In the paper, which was more developed than the original French publication, the trio acknowledged that they were ‘much indebted to Professor Leo Szilárd for illuminating discussions’. The paper presented the dense details of their experiment and outlined the repressor hypothesis, suggesting that it was a general model for protein synthesis and showing the parallels with the phage work of François Jacob and Élie Wollman. Above all, they highlighted two points that they could not answer: the nature of the repressor and how it worked.
31
As they explored these issues, Jacob and Monod changed the vocabulary that was used for talking and thinking about genes and what they – and the code they contain – might do.
*
For much of the 1950s, scientists had felt uncomfortable about the word ‘gene’. In 1952, the Glasgow-based Italian geneticist Guido Pontecorvo highlighted the existence of four different definitions of the word that were regularly employed by scientists and which were sometimes mutually contradictory. A gene could refer to a self-replicating part of a chromosome, the smallest part of a chromosome that can show a mutation, the unit of physiological activity or, finally, the earliest definition of a gene – the unit of hereditary transmission.
32
Pontecorvo questioned whether the gene could any longer be seen as a delimited part of a chromosome, and suggested instead that it was better seen as a process and that the word gene should therefore be used solely to describe the unit of physiological action.

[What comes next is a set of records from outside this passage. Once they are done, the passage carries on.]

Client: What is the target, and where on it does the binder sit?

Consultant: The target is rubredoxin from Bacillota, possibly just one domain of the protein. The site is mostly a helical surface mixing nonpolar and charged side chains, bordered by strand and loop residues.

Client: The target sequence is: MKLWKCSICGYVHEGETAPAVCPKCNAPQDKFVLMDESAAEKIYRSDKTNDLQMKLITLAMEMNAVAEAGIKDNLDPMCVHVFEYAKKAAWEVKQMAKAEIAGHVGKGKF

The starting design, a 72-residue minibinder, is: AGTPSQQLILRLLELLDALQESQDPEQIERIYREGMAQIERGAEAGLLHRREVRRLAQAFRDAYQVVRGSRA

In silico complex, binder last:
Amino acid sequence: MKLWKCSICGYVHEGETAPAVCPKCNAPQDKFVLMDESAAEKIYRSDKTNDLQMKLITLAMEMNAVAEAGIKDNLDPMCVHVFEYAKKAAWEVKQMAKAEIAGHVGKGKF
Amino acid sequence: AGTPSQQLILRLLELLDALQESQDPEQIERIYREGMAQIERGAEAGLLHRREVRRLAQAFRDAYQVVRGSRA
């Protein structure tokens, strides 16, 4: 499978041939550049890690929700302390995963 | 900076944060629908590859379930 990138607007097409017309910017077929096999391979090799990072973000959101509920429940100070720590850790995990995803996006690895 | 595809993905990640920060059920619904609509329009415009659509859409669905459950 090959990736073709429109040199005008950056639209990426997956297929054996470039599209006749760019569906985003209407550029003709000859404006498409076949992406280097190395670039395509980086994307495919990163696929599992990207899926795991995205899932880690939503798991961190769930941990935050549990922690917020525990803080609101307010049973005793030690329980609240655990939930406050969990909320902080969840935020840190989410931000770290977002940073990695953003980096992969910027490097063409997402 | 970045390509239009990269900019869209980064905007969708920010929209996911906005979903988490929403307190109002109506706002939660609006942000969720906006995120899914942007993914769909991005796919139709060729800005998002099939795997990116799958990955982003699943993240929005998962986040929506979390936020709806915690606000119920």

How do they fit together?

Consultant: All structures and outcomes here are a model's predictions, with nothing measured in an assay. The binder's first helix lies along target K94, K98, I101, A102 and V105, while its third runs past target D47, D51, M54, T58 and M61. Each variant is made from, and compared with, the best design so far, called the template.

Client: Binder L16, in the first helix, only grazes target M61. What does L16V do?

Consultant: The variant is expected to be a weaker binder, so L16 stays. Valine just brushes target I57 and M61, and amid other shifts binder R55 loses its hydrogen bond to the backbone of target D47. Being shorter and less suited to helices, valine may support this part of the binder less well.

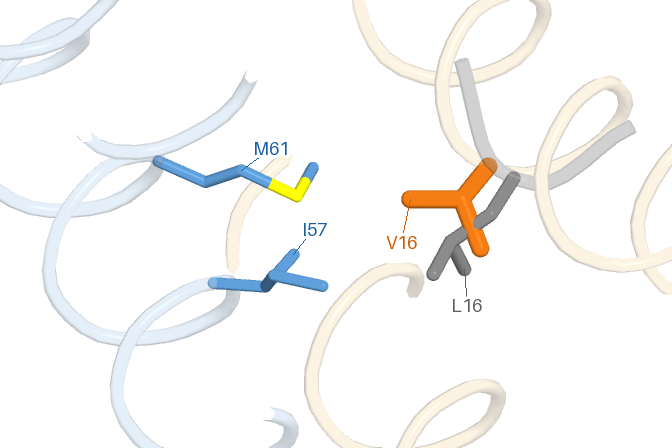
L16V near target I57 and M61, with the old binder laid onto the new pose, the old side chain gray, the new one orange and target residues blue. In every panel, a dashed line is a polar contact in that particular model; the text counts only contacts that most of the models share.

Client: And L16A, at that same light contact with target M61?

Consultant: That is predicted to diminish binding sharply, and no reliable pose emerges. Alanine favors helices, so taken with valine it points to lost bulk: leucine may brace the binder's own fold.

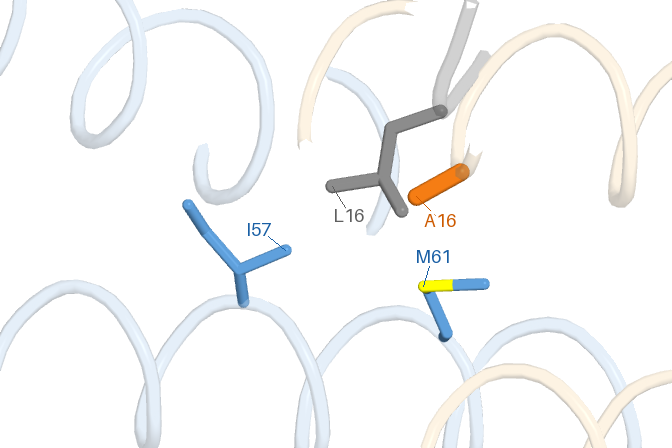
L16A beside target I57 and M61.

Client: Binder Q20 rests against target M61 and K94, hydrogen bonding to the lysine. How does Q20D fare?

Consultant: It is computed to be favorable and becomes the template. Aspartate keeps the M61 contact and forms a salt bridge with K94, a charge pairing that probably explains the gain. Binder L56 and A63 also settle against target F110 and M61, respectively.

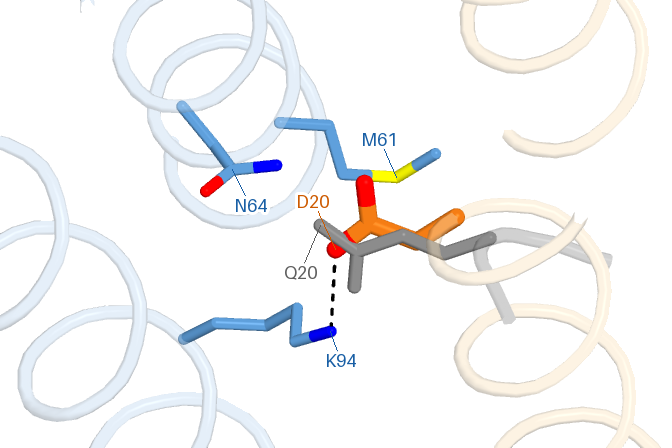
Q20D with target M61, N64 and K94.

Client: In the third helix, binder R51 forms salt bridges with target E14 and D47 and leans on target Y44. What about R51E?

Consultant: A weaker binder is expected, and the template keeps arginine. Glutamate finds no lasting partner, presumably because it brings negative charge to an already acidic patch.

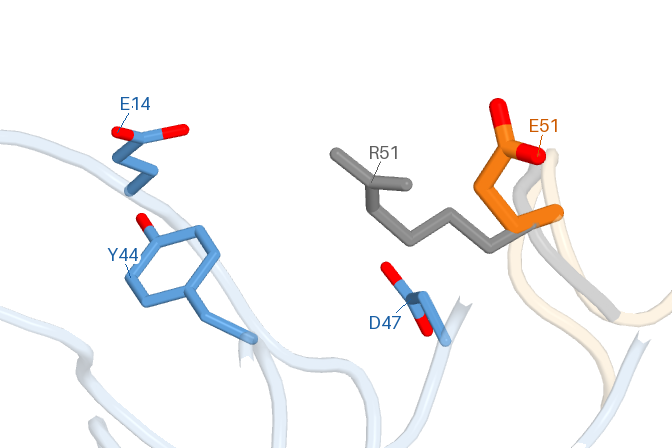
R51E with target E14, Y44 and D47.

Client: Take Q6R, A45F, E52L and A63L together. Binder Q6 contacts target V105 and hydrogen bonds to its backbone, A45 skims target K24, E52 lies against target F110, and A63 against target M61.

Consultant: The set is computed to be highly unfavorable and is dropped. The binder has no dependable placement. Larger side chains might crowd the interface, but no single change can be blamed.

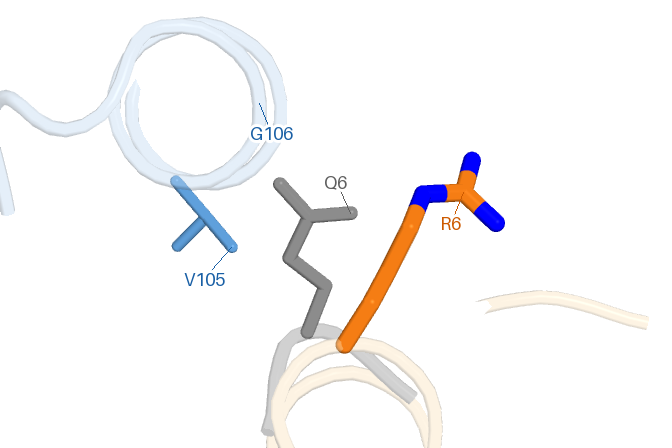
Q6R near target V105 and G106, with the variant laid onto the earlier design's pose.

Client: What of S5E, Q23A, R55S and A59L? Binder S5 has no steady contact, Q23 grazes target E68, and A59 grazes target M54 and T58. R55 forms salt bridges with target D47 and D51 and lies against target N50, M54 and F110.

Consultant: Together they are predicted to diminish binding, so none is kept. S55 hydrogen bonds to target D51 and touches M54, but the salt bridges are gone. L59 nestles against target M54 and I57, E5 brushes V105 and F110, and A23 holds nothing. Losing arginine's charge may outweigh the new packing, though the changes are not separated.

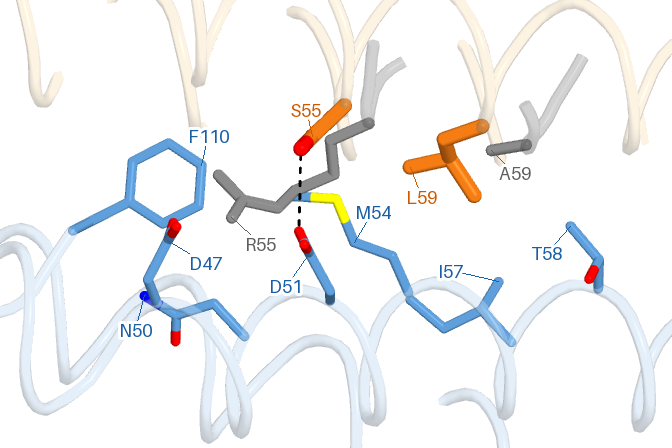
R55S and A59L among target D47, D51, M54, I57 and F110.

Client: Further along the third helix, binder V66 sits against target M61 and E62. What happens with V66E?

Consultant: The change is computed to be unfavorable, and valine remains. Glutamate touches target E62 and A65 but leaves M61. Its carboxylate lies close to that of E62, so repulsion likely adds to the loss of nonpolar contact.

Although Pontecorvo’s suggestion was not taken up, scientists recognised the problem. The debate over words and concepts continued at the Johns Hopkins University symposium on ‘The Chemical Basis of Heredity’, which was held in June 1956. By this time it was generally accepted as a working hypothesis that all genes in all organisms were made of DNA and that the Watson–Crick double helix structure was also correct. Joshua Lederberg, a stickler for terminology, declared audaciously that ‘“gene” is no longer a useful term in exact discourse’.
33
He would no doubt be surprised to learn that it is still being used, more than half a century later. At the same meeting, Seymour Benzer came up with a solution:
The classical ‘gene’, which served at once as the unit of genetic recombination, of mutation, and of function, is no longer adequate. These units require separate definition.
34
Since 1954, Benzer had been studying the structure of genes, focusing on the rII genetic region of the T4 phage virus.
35
From today’s perspective, it is noteworthy that at the 1956 meeting Benzer was still hedging his bets over the nature of the genetic material in T4: all he was prepared to say at that point was that in this virus DNA ‘appears to carry the hereditary information’.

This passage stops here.